Your reply should be made up of every line in the records below that holds the string "from".

(Stored records)
┌──
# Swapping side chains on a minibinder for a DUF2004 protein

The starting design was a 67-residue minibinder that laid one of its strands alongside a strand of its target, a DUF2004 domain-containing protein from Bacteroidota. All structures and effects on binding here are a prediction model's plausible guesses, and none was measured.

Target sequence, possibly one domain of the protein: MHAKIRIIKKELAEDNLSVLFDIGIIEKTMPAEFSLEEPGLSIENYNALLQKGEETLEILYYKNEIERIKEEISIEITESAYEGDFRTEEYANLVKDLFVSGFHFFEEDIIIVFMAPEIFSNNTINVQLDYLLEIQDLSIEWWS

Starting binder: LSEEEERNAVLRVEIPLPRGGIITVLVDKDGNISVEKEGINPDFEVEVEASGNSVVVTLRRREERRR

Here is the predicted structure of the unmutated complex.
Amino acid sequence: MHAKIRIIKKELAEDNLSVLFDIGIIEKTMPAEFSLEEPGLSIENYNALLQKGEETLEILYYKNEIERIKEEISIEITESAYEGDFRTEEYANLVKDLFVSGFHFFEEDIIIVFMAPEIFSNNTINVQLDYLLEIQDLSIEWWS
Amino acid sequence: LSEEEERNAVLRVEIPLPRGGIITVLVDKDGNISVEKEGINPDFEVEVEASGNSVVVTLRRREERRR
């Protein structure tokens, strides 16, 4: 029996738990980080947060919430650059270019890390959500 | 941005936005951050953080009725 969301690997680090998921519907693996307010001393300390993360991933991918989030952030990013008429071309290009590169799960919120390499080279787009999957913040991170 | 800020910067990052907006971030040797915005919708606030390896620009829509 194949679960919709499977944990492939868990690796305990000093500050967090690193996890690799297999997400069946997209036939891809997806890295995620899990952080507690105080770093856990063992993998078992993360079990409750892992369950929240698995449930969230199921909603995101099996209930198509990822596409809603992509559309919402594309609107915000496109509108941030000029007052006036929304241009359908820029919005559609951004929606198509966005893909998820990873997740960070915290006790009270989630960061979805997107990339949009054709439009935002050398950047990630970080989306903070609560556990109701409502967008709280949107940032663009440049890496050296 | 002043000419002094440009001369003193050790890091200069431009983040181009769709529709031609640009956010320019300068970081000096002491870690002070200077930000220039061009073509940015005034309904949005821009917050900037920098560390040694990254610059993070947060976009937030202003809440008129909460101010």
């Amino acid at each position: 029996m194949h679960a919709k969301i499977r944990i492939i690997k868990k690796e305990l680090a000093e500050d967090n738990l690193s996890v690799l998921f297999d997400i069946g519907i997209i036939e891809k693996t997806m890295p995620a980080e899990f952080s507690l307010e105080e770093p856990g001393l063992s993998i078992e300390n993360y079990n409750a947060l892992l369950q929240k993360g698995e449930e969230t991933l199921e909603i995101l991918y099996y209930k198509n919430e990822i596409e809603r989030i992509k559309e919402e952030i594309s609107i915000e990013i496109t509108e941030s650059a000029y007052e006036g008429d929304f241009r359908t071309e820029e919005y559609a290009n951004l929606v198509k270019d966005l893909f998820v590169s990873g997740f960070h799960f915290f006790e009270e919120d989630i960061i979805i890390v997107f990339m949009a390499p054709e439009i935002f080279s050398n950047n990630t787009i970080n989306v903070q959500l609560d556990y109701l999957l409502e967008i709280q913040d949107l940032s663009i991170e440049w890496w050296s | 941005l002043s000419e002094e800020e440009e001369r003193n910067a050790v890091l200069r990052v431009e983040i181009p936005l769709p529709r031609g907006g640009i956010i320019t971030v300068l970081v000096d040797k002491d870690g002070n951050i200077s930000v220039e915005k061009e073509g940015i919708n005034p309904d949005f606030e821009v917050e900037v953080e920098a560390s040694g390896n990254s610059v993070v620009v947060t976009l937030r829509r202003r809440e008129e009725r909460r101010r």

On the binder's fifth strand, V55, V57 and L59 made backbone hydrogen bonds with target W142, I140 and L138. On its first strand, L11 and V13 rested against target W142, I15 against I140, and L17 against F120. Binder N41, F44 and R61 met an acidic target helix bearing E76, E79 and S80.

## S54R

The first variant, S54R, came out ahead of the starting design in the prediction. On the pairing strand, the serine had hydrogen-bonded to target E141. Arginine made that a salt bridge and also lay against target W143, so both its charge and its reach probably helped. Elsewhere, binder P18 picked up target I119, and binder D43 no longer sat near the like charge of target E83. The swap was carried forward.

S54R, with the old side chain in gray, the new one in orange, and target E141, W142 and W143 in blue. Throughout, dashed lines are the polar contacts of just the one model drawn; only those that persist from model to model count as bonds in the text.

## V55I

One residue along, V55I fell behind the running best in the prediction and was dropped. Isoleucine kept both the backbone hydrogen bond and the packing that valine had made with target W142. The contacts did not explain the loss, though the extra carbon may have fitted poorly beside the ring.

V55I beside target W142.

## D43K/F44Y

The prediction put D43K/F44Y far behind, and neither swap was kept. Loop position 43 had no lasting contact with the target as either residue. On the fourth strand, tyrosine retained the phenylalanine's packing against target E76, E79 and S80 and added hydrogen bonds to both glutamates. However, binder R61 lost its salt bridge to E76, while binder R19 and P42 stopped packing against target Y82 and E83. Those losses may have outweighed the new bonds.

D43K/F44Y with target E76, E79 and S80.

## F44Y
└──
┌──
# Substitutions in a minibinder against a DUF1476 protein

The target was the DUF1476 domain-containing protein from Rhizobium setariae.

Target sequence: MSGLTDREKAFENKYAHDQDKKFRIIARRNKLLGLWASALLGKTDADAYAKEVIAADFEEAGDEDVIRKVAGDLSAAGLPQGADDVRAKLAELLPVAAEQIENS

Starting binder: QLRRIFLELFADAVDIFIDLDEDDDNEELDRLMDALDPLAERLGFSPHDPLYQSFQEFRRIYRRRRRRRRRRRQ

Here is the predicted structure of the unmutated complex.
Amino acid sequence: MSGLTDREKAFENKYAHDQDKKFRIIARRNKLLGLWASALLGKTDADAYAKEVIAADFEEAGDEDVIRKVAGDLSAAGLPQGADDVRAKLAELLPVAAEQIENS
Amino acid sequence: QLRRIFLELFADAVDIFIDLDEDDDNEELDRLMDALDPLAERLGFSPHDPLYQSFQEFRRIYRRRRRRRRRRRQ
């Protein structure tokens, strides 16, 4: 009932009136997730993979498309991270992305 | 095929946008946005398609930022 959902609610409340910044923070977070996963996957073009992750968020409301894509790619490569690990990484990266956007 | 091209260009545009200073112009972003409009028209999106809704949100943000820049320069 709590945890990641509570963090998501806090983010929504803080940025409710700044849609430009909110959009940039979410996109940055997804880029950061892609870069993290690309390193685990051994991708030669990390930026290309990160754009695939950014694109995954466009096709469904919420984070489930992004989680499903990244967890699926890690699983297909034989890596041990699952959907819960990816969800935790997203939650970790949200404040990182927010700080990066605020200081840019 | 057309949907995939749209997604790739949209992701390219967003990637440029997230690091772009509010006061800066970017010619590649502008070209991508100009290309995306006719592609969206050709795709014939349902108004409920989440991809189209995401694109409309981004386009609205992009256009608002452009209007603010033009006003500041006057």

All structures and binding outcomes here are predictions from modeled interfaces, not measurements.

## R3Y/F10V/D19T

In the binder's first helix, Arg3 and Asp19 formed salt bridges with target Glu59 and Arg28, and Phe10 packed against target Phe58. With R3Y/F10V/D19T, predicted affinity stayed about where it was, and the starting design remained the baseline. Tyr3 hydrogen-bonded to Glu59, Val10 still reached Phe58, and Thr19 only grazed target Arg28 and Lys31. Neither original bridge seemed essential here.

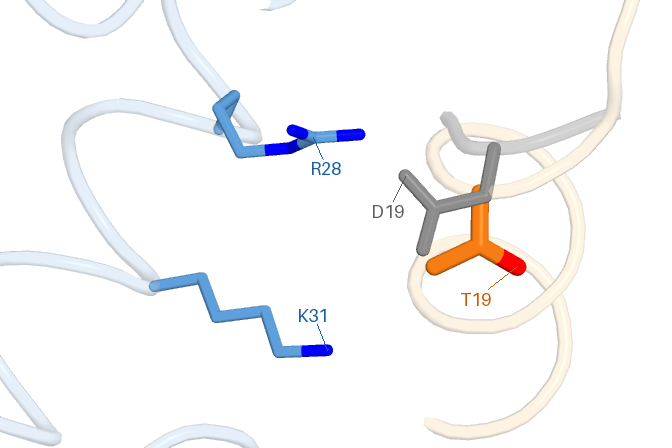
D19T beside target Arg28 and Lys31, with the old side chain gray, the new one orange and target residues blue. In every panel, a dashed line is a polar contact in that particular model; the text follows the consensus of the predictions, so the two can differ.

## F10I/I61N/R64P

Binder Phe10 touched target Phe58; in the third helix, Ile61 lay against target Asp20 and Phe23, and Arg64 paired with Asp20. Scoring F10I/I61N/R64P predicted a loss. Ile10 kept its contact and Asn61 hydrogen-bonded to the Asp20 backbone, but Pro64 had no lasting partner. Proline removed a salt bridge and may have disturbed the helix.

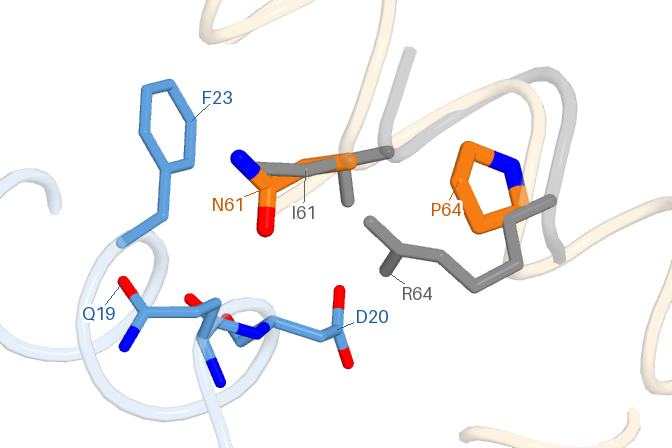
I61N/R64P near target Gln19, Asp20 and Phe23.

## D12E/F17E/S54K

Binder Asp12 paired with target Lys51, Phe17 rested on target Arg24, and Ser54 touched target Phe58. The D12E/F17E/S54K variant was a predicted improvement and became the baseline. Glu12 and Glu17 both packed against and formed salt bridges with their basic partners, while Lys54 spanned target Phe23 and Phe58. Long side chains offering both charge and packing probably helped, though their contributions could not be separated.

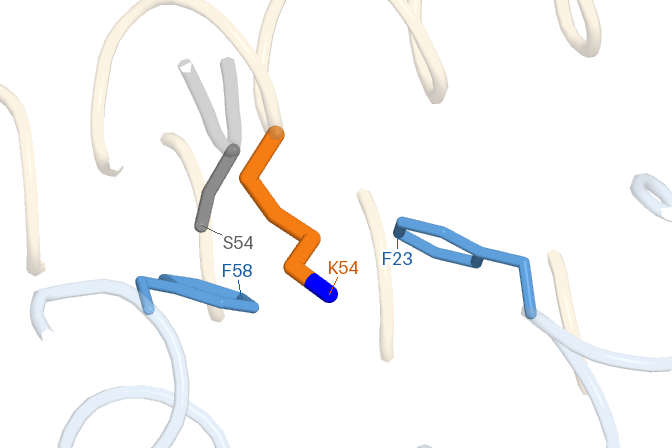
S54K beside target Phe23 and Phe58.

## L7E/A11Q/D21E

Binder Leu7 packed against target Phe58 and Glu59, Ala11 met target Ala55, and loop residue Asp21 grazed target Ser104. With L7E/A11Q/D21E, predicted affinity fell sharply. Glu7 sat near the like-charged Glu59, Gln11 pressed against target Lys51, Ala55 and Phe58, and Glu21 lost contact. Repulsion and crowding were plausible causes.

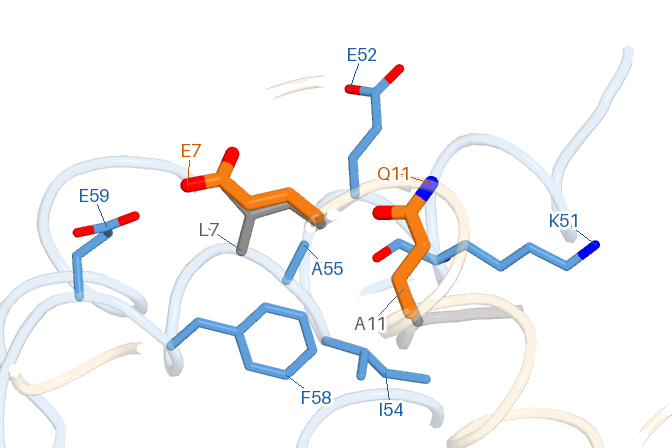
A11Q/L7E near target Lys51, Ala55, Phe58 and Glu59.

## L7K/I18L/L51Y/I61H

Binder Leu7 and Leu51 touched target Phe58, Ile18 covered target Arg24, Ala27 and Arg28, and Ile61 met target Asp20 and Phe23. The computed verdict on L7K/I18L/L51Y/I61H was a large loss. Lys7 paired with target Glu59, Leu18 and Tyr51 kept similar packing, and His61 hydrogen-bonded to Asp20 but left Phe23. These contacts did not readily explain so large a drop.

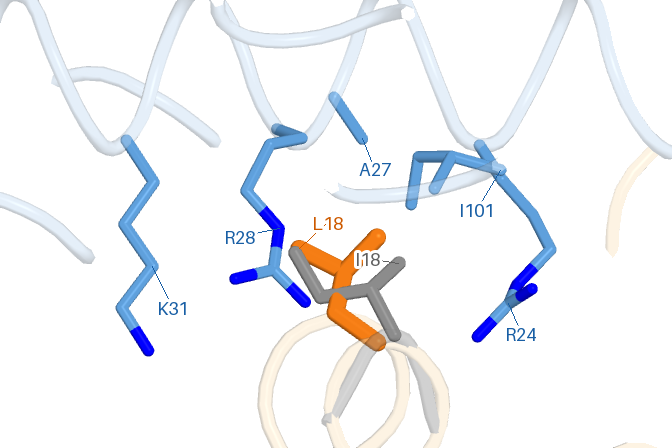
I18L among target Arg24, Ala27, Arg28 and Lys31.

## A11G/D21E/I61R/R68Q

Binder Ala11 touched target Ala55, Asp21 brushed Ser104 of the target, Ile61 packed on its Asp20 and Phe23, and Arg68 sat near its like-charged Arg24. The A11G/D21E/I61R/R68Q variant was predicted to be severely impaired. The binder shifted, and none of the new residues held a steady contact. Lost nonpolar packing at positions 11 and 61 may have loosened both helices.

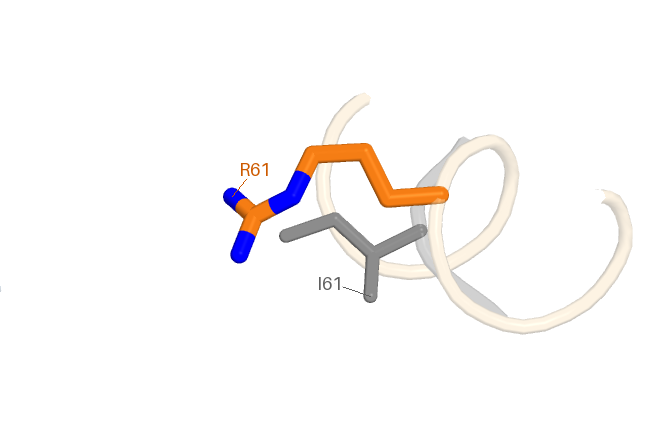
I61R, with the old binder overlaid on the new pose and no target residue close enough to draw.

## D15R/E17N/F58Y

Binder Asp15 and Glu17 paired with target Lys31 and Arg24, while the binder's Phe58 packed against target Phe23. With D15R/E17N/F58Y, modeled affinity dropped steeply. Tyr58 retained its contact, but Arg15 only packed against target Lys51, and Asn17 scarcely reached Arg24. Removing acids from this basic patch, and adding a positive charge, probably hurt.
└──
> _SOLVED PROBLEM_
The starting design was a 67-residue minibinder that laid one of its strands alongside a strand of its target, a DUF2004 domain-containing protein from Bacteroidota. All structures and effects on binding here are a prediction model's plausible guesses, and none was measured.
S54R, with the old side chain in gray, the new one in orange, and target E141, W142 and W143 in blue. Throughout, dashed lines are the polar contacts of just the one model drawn; only those that persist from model to model count as bonds in the text.
The target was the DUF1476 domain-containing protein from Rhizobium setariae.
All structures and binding outcomes here are predictions from modeled interfaces, not measurements.
Binder Asp15 and Glu17 paired with target Lys31 and Arg24, while the binder's Phe58 packed against target Phe23. With D15R/E17N/F58Y, modeled affinity dropped steeply. Tyr58 retained its contact, but Arg15 only packed against target Lys51, and Asn17 scarcely reached Arg24. Removing acids from this basic patch, and adding a positive charge, probably hurt.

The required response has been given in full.